(Dataset records)
════════════════════
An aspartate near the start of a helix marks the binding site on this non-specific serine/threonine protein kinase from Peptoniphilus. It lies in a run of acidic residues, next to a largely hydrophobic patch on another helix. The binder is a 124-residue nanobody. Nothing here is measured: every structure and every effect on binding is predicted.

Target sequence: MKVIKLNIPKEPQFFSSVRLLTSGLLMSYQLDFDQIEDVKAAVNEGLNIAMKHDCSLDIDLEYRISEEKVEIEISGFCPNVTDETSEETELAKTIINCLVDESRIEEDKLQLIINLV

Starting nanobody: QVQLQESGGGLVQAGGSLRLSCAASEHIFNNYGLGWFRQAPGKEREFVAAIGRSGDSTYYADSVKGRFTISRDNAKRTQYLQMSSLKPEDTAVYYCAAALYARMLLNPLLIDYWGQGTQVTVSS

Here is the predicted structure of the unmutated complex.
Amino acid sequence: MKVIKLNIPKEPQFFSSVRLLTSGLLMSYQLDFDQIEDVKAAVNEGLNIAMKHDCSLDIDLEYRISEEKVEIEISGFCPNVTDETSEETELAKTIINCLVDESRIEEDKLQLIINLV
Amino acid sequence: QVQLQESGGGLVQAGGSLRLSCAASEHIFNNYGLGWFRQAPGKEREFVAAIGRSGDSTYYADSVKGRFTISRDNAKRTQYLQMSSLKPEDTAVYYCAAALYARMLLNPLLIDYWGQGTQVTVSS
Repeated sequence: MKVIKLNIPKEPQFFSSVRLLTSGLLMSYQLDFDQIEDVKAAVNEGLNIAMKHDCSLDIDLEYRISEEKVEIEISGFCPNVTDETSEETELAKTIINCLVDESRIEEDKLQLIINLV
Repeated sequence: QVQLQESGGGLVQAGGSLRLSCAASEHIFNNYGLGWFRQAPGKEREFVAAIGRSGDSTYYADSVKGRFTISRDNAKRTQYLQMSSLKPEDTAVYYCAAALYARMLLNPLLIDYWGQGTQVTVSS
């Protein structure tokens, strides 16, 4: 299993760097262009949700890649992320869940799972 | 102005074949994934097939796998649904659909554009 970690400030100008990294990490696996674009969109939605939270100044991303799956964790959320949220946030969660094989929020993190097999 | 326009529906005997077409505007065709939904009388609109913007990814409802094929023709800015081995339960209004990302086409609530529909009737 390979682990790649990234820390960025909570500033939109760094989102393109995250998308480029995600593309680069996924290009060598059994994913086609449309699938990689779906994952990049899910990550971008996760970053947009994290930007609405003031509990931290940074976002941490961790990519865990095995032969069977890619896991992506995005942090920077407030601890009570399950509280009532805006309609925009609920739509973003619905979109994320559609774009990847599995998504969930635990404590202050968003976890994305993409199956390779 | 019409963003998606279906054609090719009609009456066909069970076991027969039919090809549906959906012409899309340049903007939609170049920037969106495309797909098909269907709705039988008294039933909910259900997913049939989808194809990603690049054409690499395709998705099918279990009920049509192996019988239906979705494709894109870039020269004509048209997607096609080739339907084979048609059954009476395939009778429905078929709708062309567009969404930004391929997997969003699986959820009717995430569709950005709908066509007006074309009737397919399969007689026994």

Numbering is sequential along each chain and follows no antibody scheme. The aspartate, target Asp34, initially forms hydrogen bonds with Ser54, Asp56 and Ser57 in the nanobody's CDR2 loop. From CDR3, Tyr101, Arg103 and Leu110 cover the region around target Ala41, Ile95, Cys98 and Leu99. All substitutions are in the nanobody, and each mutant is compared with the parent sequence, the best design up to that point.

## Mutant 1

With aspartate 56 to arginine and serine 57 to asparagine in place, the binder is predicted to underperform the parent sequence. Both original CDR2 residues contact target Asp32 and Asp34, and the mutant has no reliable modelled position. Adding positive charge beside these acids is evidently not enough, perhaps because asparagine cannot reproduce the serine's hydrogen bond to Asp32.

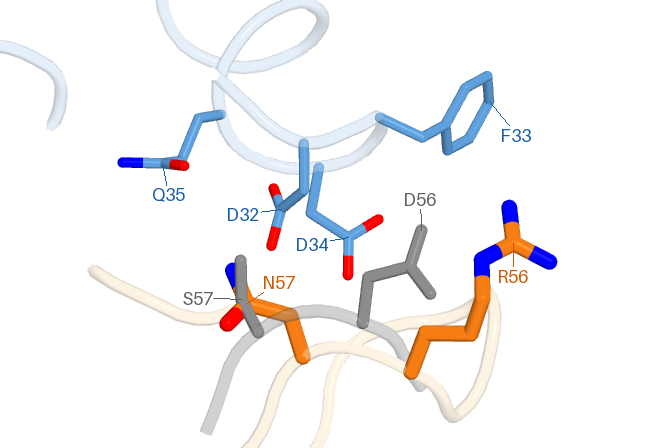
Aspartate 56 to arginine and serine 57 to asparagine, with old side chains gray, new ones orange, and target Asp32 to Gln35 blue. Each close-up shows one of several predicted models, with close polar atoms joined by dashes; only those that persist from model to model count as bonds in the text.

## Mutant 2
════════════════════
* Exercise *
For this exercise, copy the entries above exactly and skip any picture.

* Response to the task *
An aspartate near the start of a helix marks the binding site on this non-specific serine/threonine protein kinase from Peptoniphilus. It lies in a run of acidic residues, next to a largely hydrophobic patch on another helix. The binder is a 124-residue nanobody. Nothing here is measured: every structure and every effect on binding is predicted.

Target sequence: MKVIKLNIPKEPQFFSSVRLLTSGLLMSYQLDFDQIEDVKAAVNEGLNIAMKHDCSLDIDLEYRISEEKVEIEISGFCPNVTDETSEETELAKTIINCLVDESRIEEDKLQLIINLV

Starting nanobody: QVQLQESGGGLVQAGGSLRLSCAASEHIFNNYGLGWFRQAPGKEREFVAAIGRSGDSTYYADSVKGRFTISRDNAKRTQYLQMSSLKPEDTAVYYCAAALYARMLLNPLLIDYWGQGTQVTVSS

Here is the predicted structure of the unmutated complex.
Amino acid sequence: MKVIKLNIPKEPQFFSSVRLLTSGLLMSYQLDFDQIEDVKAAVNEGLNIAMKHDCSLDIDLEYRISEEKVEIEISGFCPNVTDETSEETELAKTIINCLVDESRIEEDKLQLIINLV
Amino acid sequence: QVQLQESGGGLVQAGGSLRLSCAASEHIFNNYGLGWFRQAPGKEREFVAAIGRSGDSTYYADSVKGRFTISRDNAKRTQYLQMSSLKPEDTAVYYCAAALYARMLLNPLLIDYWGQGTQVTVSS
Repeated sequence: MKVIKLNIPKEPQFFSSVRLLTSGLLMSYQLDFDQIEDVKAAVNEGLNIAMKHDCSLDIDLEYRISEEKVEIEISGFCPNVTDETSEETELAKTIINCLVDESRIEEDKLQLIINLV
Repeated sequence: QVQLQESGGGLVQAGGSLRLSCAASEHIFNNYGLGWFRQAPGKEREFVAAIGRSGDSTYYADSVKGRFTISRDNAKRTQYLQMSSLKPEDTAVYYCAAALYARMLLNPLLIDYWGQGTQVTVSS
């Protein structure tokens, strides 16, 4: 299993760097262009949700890649992320869940799972 | 102005074949994934097939796998649904659909554009 970690400030100008990294990490696996674009969109939605939270100044991303799956964790959320949220946030969660094989929020993190097999 | 326009529906005997077409505007065709939904009388609109913007990814409802094929023709800015081995339960209004990302086409609530529909009737 390979682990790649990234820390960025909570500033939109760094989102393109995250998308480029995600593309680069996924290009060598059994994913086609449309699938990689779906994952990049899910990550971008996760970053947009994290930007609405003031509990931290940074976002941490961790990519865990095995032969069977890619896991992506995005942090920077407030601890009570399950509280009532805006309609925009609920739509973003619905979109994320559609774009990847599995998504969930635990404590202050968003976890994305993409199956390779 | 019409963003998606279906054609090719009609009456066909069970076991027969039919090809549906959906012409899309340049903007939609170049920037969106495309797909098909269907709705039988008294039933909910259900997913049939989808194809990603690049054409690499395709998705099918279990009920049509192996019988239906979705494709894109870039020269004509048209997607096609080739339907084979048609059954009476395939009778429905078929709708062309567009969404930004391929997997969003699986959820009717995430569709950005709908066509007006074309009737397919399969007689026994």

Numbering is sequential along each chain and follows no antibody scheme. The aspartate, target Asp34, initially forms hydrogen bonds with Ser54, Asp56 and Ser57 in the nanobody's CDR2 loop. From CDR3, Tyr101, Arg103 and Leu110 cover the region around target Ala41, Ile95, Cys98 and Leu99. All substitutions are in the nanobody, and each mutant is compared with the parent sequence, the best design up to that point.

## Mutant 1

With aspartate 56 to arginine and serine 57 to asparagine in place, the binder is predicted to underperform the parent sequence. Both original CDR2 residues contact target Asp32 and Asp34, and the mutant has no reliable modelled position. Adding positive charge beside these acids is evidently not enough, perhaps because asparagine cannot reproduce the serine's hydrogen bond to Asp32.

Aspartate 56 to arginine and serine 57 to asparagine, with old side chains gray, new ones orange, and target Asp32 to Gln35 blue. Each close-up shows one of several predicted models, with close polar atoms joined by dashes; only those that persist from model to model count as bonds in the text.

## Mutant 2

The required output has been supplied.